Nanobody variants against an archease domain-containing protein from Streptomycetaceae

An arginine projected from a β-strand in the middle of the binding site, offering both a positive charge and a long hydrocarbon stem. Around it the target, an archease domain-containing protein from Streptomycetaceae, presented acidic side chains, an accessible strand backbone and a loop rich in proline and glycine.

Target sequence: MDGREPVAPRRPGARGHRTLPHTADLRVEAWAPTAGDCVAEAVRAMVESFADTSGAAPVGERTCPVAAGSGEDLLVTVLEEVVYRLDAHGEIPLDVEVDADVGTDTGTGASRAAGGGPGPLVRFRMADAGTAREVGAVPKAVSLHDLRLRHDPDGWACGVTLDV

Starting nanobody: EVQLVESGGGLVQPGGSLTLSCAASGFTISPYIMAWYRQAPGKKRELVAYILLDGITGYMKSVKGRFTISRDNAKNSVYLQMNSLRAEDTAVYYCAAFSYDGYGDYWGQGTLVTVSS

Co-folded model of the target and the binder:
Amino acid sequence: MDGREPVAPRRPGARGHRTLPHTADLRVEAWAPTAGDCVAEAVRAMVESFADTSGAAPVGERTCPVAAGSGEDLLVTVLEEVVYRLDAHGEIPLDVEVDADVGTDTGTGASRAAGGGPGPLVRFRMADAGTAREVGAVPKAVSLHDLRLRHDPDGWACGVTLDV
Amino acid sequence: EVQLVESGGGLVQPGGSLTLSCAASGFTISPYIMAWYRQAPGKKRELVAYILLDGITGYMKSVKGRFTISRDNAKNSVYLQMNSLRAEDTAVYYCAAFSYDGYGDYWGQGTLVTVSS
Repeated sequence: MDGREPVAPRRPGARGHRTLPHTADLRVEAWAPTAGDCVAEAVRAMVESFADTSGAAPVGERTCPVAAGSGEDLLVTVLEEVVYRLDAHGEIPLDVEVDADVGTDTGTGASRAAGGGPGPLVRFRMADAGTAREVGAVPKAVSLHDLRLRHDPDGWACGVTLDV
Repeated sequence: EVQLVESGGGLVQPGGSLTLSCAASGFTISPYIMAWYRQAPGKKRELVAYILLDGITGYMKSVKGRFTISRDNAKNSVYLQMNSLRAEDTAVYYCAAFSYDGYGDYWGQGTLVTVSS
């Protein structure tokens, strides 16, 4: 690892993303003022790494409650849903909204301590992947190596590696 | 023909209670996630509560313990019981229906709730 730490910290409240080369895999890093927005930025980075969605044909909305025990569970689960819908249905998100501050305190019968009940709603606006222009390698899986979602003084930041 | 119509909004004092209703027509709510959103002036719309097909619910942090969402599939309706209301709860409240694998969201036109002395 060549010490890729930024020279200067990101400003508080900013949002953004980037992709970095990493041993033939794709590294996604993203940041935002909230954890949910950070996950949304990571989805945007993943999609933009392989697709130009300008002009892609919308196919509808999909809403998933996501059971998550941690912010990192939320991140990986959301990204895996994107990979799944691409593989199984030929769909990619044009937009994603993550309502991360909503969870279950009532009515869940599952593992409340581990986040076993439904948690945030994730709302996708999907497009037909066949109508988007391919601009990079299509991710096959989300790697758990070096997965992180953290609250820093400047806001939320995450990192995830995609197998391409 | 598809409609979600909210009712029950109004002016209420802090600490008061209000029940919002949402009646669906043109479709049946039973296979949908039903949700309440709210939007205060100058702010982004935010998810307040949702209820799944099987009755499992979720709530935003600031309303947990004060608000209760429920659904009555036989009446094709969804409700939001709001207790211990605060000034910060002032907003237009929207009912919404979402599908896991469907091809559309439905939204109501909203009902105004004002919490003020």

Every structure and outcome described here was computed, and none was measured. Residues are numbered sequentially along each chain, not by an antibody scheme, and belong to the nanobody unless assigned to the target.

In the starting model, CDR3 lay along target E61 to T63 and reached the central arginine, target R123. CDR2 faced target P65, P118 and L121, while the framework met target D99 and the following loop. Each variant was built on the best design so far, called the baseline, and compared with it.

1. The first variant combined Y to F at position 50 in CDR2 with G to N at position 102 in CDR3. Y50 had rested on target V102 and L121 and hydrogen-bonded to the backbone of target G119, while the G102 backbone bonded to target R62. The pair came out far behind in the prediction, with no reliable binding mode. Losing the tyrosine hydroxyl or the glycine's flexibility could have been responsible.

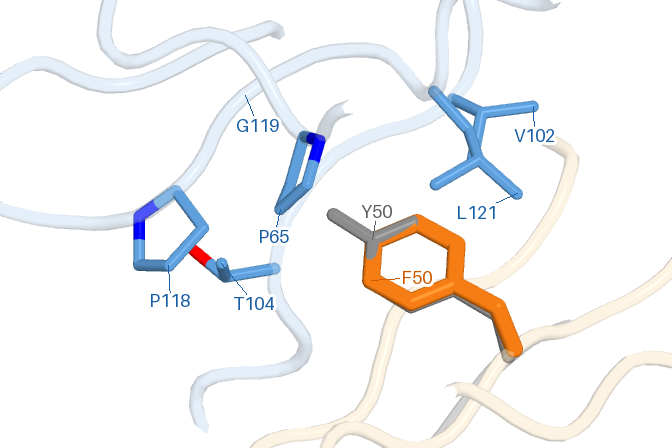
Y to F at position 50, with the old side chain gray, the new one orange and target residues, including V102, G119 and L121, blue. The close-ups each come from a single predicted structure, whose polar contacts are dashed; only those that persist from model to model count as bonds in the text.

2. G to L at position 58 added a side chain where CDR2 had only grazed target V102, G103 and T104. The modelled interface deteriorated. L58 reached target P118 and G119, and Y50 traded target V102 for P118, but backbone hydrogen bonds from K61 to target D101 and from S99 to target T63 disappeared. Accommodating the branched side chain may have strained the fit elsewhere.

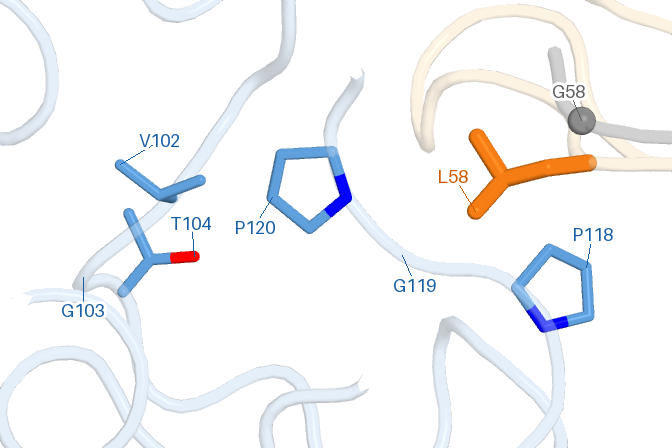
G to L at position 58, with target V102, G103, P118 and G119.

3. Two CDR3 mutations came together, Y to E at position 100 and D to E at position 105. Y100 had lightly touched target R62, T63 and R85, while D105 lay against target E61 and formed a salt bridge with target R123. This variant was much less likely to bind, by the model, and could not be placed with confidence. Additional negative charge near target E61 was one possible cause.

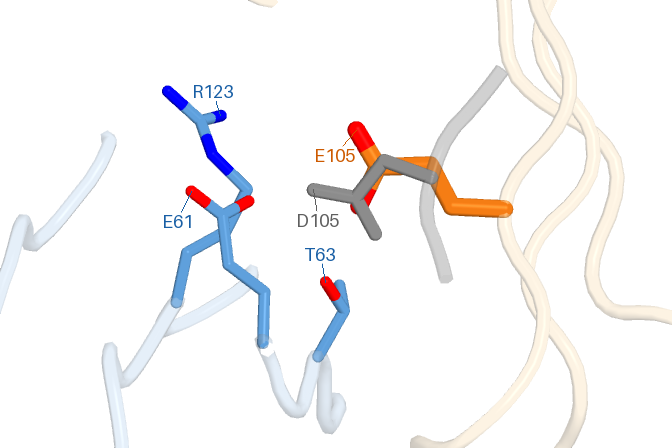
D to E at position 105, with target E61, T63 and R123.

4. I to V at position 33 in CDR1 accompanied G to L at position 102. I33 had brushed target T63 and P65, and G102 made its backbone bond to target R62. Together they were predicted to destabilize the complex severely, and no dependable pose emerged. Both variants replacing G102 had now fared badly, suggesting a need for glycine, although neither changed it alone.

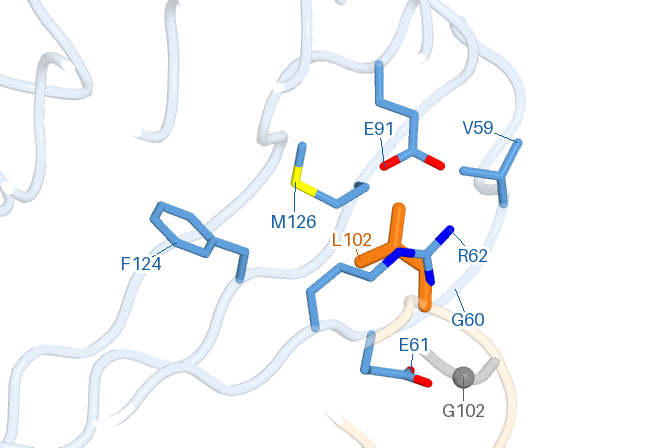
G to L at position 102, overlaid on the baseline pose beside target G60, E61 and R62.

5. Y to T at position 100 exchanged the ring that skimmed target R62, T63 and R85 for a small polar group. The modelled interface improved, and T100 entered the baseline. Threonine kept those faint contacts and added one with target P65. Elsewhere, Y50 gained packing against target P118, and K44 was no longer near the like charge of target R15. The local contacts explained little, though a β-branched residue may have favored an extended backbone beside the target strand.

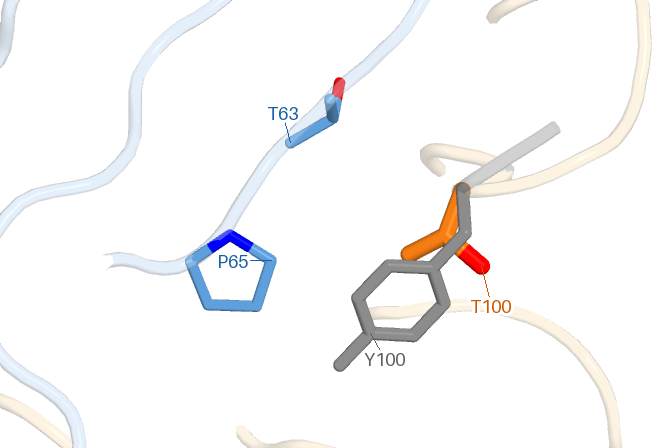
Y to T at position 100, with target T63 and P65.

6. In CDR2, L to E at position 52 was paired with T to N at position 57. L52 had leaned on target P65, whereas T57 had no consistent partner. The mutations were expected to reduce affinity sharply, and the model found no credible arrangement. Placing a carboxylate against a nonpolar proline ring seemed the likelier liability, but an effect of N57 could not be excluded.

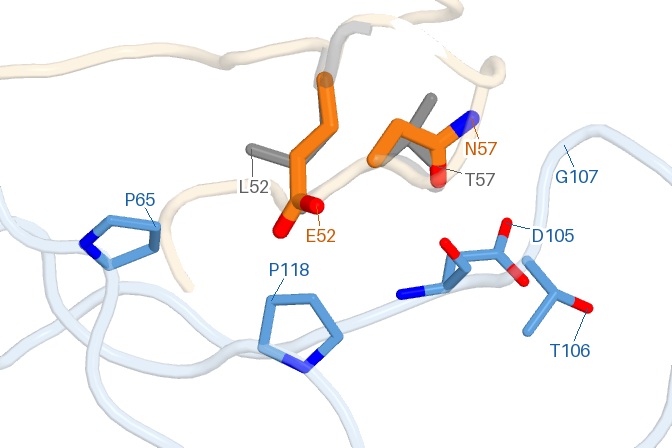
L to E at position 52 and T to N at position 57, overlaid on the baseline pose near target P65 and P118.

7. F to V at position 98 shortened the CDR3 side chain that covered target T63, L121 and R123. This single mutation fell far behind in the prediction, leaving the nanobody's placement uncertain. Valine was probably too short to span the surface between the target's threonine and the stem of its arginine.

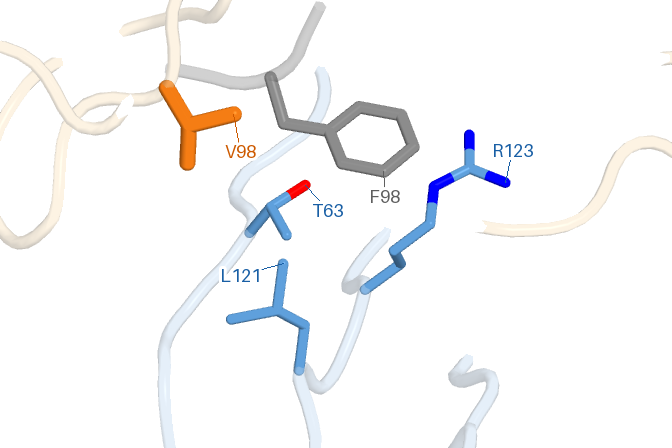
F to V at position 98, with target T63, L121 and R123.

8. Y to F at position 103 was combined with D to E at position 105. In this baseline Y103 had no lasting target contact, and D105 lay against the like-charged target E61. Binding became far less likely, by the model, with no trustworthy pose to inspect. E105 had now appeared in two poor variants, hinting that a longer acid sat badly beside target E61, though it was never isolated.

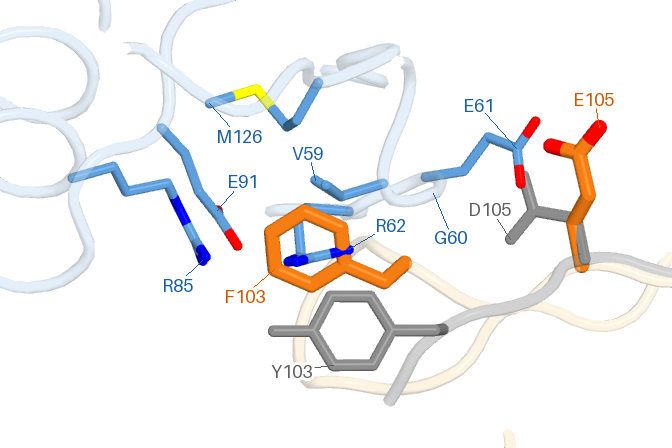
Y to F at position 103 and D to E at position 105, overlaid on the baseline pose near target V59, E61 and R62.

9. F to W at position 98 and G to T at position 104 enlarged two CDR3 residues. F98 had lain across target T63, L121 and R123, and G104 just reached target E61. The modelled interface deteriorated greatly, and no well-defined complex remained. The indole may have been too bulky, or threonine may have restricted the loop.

:::::

Wherever a picture appears in the listing above, drop it, and restate the rest exactly.

Nanobody variants against an archease domain-containing protein from Streptomycetaceae

An arginine projected from a β-strand in the middle of the binding site, offering both a positive charge and a long hydrocarbon stem. Around it the target, an archease domain-containing protein from Streptomycetaceae, presented acidic side chains, an accessible strand backbone and a loop rich in proline and glycine.

Target sequence: MDGREPVAPRRPGARGHRTLPHTADLRVEAWAPTAGDCVAEAVRAMVESFADTSGAAPVGERTCPVAAGSGEDLLVTVLEEVVYRLDAHGEIPLDVEVDADVGTDTGTGASRAAGGGPGPLVRFRMADAGTAREVGAVPKAVSLHDLRLRHDPDGWACGVTLDV

Starting nanobody: EVQLVESGGGLVQPGGSLTLSCAASGFTISPYIMAWYRQAPGKKRELVAYILLDGITGYMKSVKGRFTISRDNAKNSVYLQMNSLRAEDTAVYYCAAFSYDGYGDYWGQGTLVTVSS

Co-folded model of the target and the binder:
Amino acid sequence: MDGREPVAPRRPGARGHRTLPHTADLRVEAWAPTAGDCVAEAVRAMVESFADTSGAAPVGERTCPVAAGSGEDLLVTVLEEVVYRLDAHGEIPLDVEVDADVGTDTGTGASRAAGGGPGPLVRFRMADAGTAREVGAVPKAVSLHDLRLRHDPDGWACGVTLDV
Amino acid sequence: EVQLVESGGGLVQPGGSLTLSCAASGFTISPYIMAWYRQAPGKKRELVAYILLDGITGYMKSVKGRFTISRDNAKNSVYLQMNSLRAEDTAVYYCAAFSYDGYGDYWGQGTLVTVSS
Repeated sequence: MDGREPVAPRRPGARGHRTLPHTADLRVEAWAPTAGDCVAEAVRAMVESFADTSGAAPVGERTCPVAAGSGEDLLVTVLEEVVYRLDAHGEIPLDVEVDADVGTDTGTGASRAAGGGPGPLVRFRMADAGTAREVGAVPKAVSLHDLRLRHDPDGWACGVTLDV
Repeated sequence: EVQLVESGGGLVQPGGSLTLSCAASGFTISPYIMAWYRQAPGKKRELVAYILLDGITGYMKSVKGRFTISRDNAKNSVYLQMNSLRAEDTAVYYCAAFSYDGYGDYWGQGTLVTVSS
């Protein structure tokens, strides 16, 4: 690892993303003022790494409650849903909204301590992947190596590696 | 023909209670996630509560313990019981229906709730 730490910290409240080369895999890093927005930025980075969605044909909305025990569970689960819908249905998100501050305190019968009940709603606006222009390698899986979602003084930041 | 119509909004004092209703027509709510959103002036719309097909619910942090969402599939309706209301709860409240694998969201036109002395 060549010490890729930024020279200067990101400003508080900013949002953004980037992709970095990493041993033939794709590294996604993203940041935002909230954890949910950070996950949304990571989805945007993943999609933009392989697709130009300008002009892609919308196919509808999909809403998933996501059971998550941690912010990192939320991140990986959301990204895996994107990979799944691409593989199984030929769909990619044009937009994603993550309502991360909503969870279950009532009515869940599952593992409340581990986040076993439904948690945030994730709302996708999907497009037909066949109508988007391919601009990079299509991710096959989300790697758990070096997965992180953290609250820093400047806001939320995450990192995830995609197998391409 | 598809409609979600909210009712029950109004002016209420802090600490008061209000029940919002949402009646669906043109479709049946039973296979949908039903949700309440709210939007205060100058702010982004935010998810307040949702209820799944099987009755499992979720709530935003600031309303947990004060608000209760429920659904009555036989009446094709969804409700939001709001207790211990605060000034910060002032907003237009929207009912919404979402599908896991469907091809559309439905939204109501909203009902105004004002919490003020």

Every structure and outcome described here was computed, and none was measured. Residues are numbered sequentially along each chain, not by an antibody scheme, and belong to the nanobody unless assigned to the target.

In the starting model, CDR3 lay along target E61 to T63 and reached the central arginine, target R123. CDR2 faced target P65, P118 and L121, while the framework met target D99 and the following loop. Each variant was built on the best design so far, called the baseline, and compared with it.

1. The first variant combined Y to F at position 50 in CDR2 with G to N at position 102 in CDR3. Y50 had rested on target V102 and L121 and hydrogen-bonded to the backbone of target G119, while the G102 backbone bonded to target R62. The pair came out far behind in the prediction, with no reliable binding mode. Losing the tyrosine hydroxyl or the glycine's flexibility could have been responsible.

Y to F at position 50, with the old side chain gray, the new one orange and target residues, including V102, G119 and L121, blue. The close-ups each come from a single predicted structure, whose polar contacts are dashed; only those that persist from model to model count as bonds in the text.

2. G to L at position 58 added a side chain where CDR2 had only grazed target V102, G103 and T104. The modelled interface deteriorated. L58 reached target P118 and G119, and Y50 traded target V102 for P118, but backbone hydrogen bonds from K61 to target D101 and from S99 to target T63 disappeared. Accommodating the branched side chain may have strained the fit elsewhere.

G to L at position 58, with target V102, G103, P118 and G119.

3. Two CDR3 mutations came together, Y to E at position 100 and D to E at position 105. Y100 had lightly touched target R62, T63 and R85, while D105 lay against target E61 and formed a salt bridge with target R123. This variant was much less likely to bind, by the model, and could not be placed with confidence. Additional negative charge near target E61 was one possible cause.

D to E at position 105, with target E61, T63 and R123.

4. I to V at position 33 in CDR1 accompanied G to L at position 102. I33 had brushed target T63 and P65, and G102 made its backbone bond to target R62. Together they were predicted to destabilize the complex severely, and no dependable pose emerged. Both variants replacing G102 had now fared badly, suggesting a need for glycine, although neither changed it alone.

G to L at position 102, overlaid on the baseline pose beside target G60, E61 and R62.

5. Y to T at position 100 exchanged the ring that skimmed target R62, T63 and R85 for a small polar group. The modelled interface improved, and T100 entered the baseline. Threonine kept those faint contacts and added one with target P65. Elsewhere, Y50 gained packing against target P118, and K44 was no longer near the like charge of target R15. The local contacts explained little, though a β-branched residue may have favored an extended backbone beside the target strand.

Y to T at position 100, with target T63 and P65.

6. In CDR2, L to E at position 52 was paired with T to N at position 57. L52 had leaned on target P65, whereas T57 had no consistent partner. The mutations were expected to reduce affinity sharply, and the model found no credible arrangement. Placing a carboxylate against a nonpolar proline ring seemed the likelier liability, but an effect of N57 could not be excluded.

L to E at position 52 and T to N at position 57, overlaid on the baseline pose near target P65 and P118.

7. F to V at position 98 shortened the CDR3 side chain that covered target T63, L121 and R123. This single mutation fell far behind in the prediction, leaving the nanobody's placement uncertain. Valine was probably too short to span the surface between the target's threonine and the stem of its arginine.

F to V at position 98, with target T63, L121 and R123.

8. Y to F at position 103 was combined with D to E at position 105. In this baseline Y103 had no lasting target contact, and D105 lay against the like-charged target E61. Binding became far less likely, by the model, with no trustworthy pose to inspect. E105 had now appeared in two poor variants, hinting that a longer acid sat badly beside target E61, though it was never isolated.

Y to F at position 103 and D to E at position 105, overlaid on the baseline pose near target V59, E61 and R62.

9. F to W at position 98 and G to T at position 104 enlarged two CDR3 residues. F98 had lain across target T63, L121 and R123, and G104 just reached target E61. The modelled interface deteriorated greatly, and no well-defined complex remained. The indole may have been too bulky, or threonine may have restricted the loop.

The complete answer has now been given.